Each modified electrode was incubated with different concentrations of their specific proteins (0.1 pg/ml to 10 ng/ml for GAA), (0.1 pg/ml to 2 ng/ml for GBA) and (0.1 pg/ml to 2.5 ng/ml for GALC) in PBS pH 7.4. The electrodes were then washed with PBS pH 7.4 and then measured in redox system of Fe(CN)6−3/−4 using SWV. For selectivity experiments, electrodes were incubated with 0.5 ng/ml of their other non-specific proteins, followed by measuring the signal. To calculate the sensor’s signal, the percentage of decline in the SWV peaks obtained before and after protein binding to the antibodies was utilized and calculated as ((i° − i)/i° %), where (i) indicates the current after incubation with the proteins, and (i°) is the current measured before incubation at the control concentration of zero.

Application of GAA, GBA and GALC immunosensors in human serum

Human serum (from male AB clotted whole blood, Sigma Aldrich, Canada) was diluted 1:100 with PBS pH 7.4, divided and spiked with 10 ng/ml of GAA, and 1 ng/ml of GBA and GALC, each was incubated on the chip for 30 min at room temperature and then washed with PBS pH 7.4. SWV was then measured for each spiked sample and recovery % was obtained. Results were compared with commercial ELISA kits for each protein.

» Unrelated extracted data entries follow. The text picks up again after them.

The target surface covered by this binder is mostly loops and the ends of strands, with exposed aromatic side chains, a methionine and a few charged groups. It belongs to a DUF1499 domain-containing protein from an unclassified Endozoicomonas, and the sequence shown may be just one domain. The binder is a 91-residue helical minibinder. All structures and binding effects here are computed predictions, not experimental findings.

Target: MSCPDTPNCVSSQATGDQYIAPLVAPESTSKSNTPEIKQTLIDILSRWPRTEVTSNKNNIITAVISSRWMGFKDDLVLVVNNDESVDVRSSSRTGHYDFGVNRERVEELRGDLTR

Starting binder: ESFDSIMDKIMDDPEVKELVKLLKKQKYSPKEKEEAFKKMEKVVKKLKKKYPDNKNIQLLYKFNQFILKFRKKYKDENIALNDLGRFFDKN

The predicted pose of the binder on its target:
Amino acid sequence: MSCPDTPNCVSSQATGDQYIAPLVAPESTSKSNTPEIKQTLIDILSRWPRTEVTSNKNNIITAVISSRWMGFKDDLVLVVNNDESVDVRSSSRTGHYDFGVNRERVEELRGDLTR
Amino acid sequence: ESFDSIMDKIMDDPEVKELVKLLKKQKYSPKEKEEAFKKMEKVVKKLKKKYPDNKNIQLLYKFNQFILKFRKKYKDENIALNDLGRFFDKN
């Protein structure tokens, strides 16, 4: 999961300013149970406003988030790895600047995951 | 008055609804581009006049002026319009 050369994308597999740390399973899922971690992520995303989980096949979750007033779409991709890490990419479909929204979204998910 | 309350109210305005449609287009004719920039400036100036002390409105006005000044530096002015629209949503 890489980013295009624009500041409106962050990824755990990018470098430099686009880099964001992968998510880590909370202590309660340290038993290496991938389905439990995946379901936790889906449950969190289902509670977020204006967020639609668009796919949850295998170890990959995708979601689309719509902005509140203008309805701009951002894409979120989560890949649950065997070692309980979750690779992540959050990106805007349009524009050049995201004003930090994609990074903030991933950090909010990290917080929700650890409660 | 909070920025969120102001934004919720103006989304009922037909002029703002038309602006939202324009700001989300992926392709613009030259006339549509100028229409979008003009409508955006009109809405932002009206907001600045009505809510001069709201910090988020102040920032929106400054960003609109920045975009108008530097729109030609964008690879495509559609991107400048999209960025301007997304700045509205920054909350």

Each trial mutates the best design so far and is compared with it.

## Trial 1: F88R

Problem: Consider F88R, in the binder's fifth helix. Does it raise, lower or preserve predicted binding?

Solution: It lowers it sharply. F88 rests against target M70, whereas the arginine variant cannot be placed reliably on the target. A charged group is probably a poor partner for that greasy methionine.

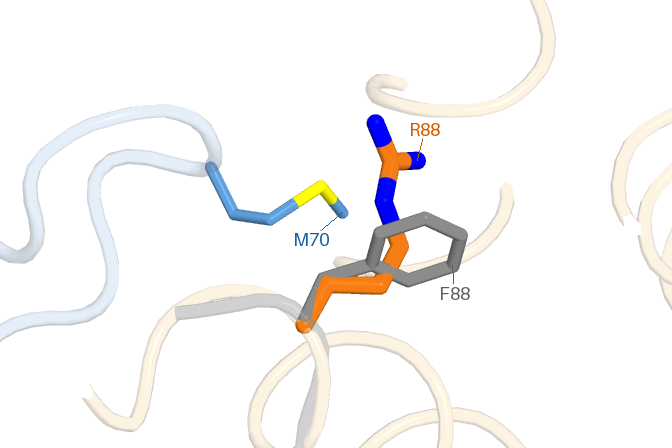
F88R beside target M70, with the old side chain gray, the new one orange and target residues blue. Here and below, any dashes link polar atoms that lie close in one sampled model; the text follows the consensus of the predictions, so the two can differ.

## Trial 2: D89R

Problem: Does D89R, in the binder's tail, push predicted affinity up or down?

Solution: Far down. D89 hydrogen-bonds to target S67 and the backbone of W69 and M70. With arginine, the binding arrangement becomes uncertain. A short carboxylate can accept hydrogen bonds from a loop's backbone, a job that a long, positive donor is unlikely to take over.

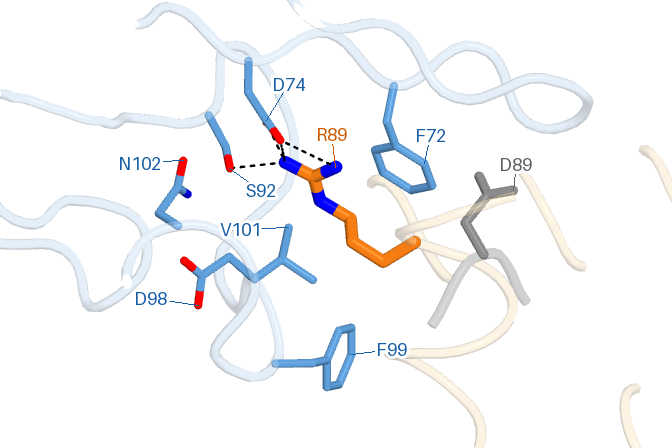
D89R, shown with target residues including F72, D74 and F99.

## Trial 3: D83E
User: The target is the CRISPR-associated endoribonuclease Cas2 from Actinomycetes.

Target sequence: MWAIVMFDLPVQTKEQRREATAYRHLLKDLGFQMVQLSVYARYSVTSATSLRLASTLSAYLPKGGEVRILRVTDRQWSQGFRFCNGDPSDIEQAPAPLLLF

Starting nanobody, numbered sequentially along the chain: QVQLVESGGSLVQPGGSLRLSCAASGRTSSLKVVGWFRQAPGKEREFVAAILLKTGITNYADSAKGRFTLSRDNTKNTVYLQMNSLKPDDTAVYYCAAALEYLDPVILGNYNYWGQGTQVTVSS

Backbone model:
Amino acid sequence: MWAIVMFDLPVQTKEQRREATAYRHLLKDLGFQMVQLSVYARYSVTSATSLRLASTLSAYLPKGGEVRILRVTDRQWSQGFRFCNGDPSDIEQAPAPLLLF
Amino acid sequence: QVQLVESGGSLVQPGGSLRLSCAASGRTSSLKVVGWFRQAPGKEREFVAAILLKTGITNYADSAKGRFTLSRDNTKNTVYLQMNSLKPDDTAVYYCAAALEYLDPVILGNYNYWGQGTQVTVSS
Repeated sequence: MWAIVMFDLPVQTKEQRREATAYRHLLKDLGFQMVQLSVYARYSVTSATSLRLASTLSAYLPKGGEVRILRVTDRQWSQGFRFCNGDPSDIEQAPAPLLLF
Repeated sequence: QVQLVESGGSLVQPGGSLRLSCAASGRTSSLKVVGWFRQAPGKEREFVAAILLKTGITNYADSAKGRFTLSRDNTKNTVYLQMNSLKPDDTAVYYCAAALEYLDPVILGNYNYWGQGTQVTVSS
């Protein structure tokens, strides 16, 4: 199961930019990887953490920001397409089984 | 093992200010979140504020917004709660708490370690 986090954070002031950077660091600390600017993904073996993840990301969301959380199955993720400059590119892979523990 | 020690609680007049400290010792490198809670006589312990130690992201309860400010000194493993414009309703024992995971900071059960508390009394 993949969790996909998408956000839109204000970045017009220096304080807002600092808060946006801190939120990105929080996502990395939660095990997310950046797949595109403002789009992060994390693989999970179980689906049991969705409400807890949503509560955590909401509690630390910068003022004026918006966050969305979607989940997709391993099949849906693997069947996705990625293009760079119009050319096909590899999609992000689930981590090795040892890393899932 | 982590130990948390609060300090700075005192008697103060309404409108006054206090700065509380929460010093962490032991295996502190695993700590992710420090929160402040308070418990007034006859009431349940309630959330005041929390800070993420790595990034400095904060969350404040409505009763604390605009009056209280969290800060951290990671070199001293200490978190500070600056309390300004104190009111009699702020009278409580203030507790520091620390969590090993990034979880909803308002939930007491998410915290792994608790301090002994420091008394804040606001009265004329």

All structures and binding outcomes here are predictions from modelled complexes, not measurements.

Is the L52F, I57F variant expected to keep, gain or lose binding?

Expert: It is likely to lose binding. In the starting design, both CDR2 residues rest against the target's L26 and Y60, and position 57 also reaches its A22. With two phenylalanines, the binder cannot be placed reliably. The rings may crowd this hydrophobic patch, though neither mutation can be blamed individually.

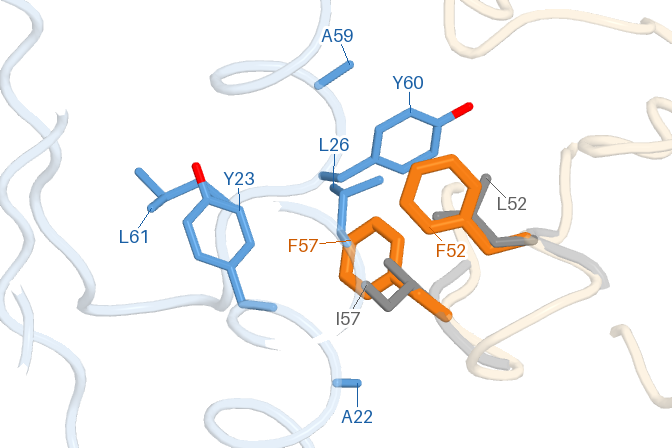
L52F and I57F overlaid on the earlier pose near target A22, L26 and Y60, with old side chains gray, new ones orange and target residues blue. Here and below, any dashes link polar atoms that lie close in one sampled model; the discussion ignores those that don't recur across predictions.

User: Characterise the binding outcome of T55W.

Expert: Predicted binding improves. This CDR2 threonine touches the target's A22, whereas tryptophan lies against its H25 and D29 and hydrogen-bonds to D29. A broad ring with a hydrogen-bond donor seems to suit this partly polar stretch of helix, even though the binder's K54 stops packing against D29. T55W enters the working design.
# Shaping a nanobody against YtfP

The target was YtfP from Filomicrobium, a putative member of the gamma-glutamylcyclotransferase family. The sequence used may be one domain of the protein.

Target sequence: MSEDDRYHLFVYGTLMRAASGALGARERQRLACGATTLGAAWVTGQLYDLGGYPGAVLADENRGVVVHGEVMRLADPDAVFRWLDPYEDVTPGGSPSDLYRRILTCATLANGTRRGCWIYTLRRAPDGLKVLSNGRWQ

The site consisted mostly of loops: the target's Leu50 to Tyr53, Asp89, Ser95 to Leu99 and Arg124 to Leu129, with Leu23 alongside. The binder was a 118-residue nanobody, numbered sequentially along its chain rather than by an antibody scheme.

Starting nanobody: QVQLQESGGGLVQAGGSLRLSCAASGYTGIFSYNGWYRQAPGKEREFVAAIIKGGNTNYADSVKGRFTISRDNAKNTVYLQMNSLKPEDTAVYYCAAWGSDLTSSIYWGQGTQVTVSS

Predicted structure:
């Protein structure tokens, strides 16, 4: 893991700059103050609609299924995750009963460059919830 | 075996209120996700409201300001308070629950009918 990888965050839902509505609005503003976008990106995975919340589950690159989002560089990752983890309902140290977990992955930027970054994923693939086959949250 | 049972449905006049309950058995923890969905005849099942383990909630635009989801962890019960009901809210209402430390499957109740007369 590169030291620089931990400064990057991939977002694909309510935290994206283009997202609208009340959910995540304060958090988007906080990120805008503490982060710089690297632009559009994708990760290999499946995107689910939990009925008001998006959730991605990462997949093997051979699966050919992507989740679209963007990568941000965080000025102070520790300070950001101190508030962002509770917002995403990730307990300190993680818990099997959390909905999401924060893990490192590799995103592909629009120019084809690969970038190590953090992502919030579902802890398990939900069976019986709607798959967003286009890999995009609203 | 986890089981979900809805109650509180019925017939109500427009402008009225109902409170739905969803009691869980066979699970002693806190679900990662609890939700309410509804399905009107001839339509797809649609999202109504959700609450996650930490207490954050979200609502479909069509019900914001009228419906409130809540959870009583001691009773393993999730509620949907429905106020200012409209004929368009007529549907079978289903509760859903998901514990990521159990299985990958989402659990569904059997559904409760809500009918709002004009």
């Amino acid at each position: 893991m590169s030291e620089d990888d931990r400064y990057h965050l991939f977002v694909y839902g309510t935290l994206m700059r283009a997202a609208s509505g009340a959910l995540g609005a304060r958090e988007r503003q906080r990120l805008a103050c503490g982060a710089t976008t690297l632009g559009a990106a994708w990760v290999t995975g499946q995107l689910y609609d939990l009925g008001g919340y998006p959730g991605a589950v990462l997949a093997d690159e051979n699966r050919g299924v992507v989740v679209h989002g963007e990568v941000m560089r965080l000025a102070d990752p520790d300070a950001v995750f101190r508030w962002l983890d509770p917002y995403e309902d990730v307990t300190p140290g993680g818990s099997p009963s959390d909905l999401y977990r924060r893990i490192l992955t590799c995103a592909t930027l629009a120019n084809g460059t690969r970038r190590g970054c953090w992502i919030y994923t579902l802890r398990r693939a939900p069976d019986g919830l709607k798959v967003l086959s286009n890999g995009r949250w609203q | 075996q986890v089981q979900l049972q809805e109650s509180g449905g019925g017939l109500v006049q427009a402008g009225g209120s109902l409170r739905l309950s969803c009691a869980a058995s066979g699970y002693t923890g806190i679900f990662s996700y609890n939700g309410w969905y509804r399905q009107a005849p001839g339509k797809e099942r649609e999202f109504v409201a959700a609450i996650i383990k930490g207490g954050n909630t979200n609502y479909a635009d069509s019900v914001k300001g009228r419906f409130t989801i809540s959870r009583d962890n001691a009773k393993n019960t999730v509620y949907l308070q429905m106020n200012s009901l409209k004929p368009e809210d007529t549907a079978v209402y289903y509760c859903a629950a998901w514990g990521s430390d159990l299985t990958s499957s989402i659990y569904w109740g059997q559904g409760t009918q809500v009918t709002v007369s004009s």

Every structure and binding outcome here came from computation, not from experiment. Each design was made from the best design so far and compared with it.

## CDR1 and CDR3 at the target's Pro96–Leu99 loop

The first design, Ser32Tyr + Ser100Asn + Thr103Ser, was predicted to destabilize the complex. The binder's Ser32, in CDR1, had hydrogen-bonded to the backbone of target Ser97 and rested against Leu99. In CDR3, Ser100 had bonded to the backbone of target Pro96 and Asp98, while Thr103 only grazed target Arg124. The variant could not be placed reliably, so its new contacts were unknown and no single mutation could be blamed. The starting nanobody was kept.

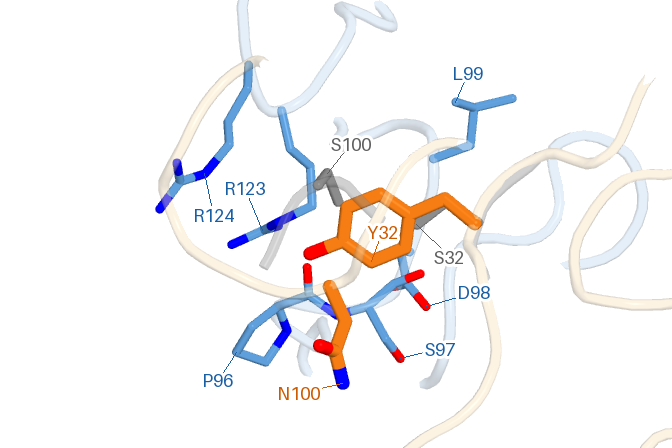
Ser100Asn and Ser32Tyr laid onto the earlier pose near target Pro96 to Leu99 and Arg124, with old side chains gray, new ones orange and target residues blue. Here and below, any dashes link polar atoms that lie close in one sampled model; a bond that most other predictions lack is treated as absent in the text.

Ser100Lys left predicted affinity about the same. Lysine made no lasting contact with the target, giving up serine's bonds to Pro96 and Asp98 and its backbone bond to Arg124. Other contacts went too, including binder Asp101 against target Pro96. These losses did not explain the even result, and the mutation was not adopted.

ELISA for GAA, GBA and GALC in serum

Triplicates of ELISA were performed for GAA, GBA and GALC in accordance with the manufacturer’s protocol. Primarily, the standards and spiked diluted serum samples were incubated in the antibody precoated wells at 37 °C for 1 h (GAA and GBA) and 2 h (GALC). After washing, 100 μl of Biotin-conjugated secondary antibodies were incubated in the wells for 1 h at 37 °C. Wells were washed and then incubated with 100 μl of streptavidin–Horseradish Peroxidase (HRP) complex at 37 °C for 1 h (GALC) and 30 min (GAA-GBA). Next, 100 μl of 3,3′,5,5′-Tetramethyl-benzidine (TMB) substrate solution were added to the wells and incubated for 10–20 min, then stopped by adding 50 μl of sulfuric acid stop solution. Readings were taken at 450 nm using a microplate reader.

Conclusion

In conclusion, a novel multiplexed label-free electrochemical immunosensor was successfully developed for the quantification and simultaneous detection of acid α-glucosidase (GAA), β-Glucocerebrosidase (GBA) and galactocerebrosidase (GALC) for the early detection of LSD diseases; Pompe, Krabbe and Gaucher. This rapid multiplexed sensor was fabricated on AuNPs-modified carbon printed array electrodes. It showed higher sensitivity and lower LOD than commercial ELISA kits. The immunosensor showed very good specificity for each analyte against the other, and a very low LOD of 0.12 pg/ml (1.5 fM) for GAA, 0.31 pg/ml (5.19 fM) for GBA, and 0.18 pg/ml (2.25 fM) for GALC, indicating the high sensitivity of the immunosensor at the femtomolar level, respectively. Very good recovery percentages when measured in spiked human serum, which confirms its possible applicability in POCT for the early diagnosis of LSDs.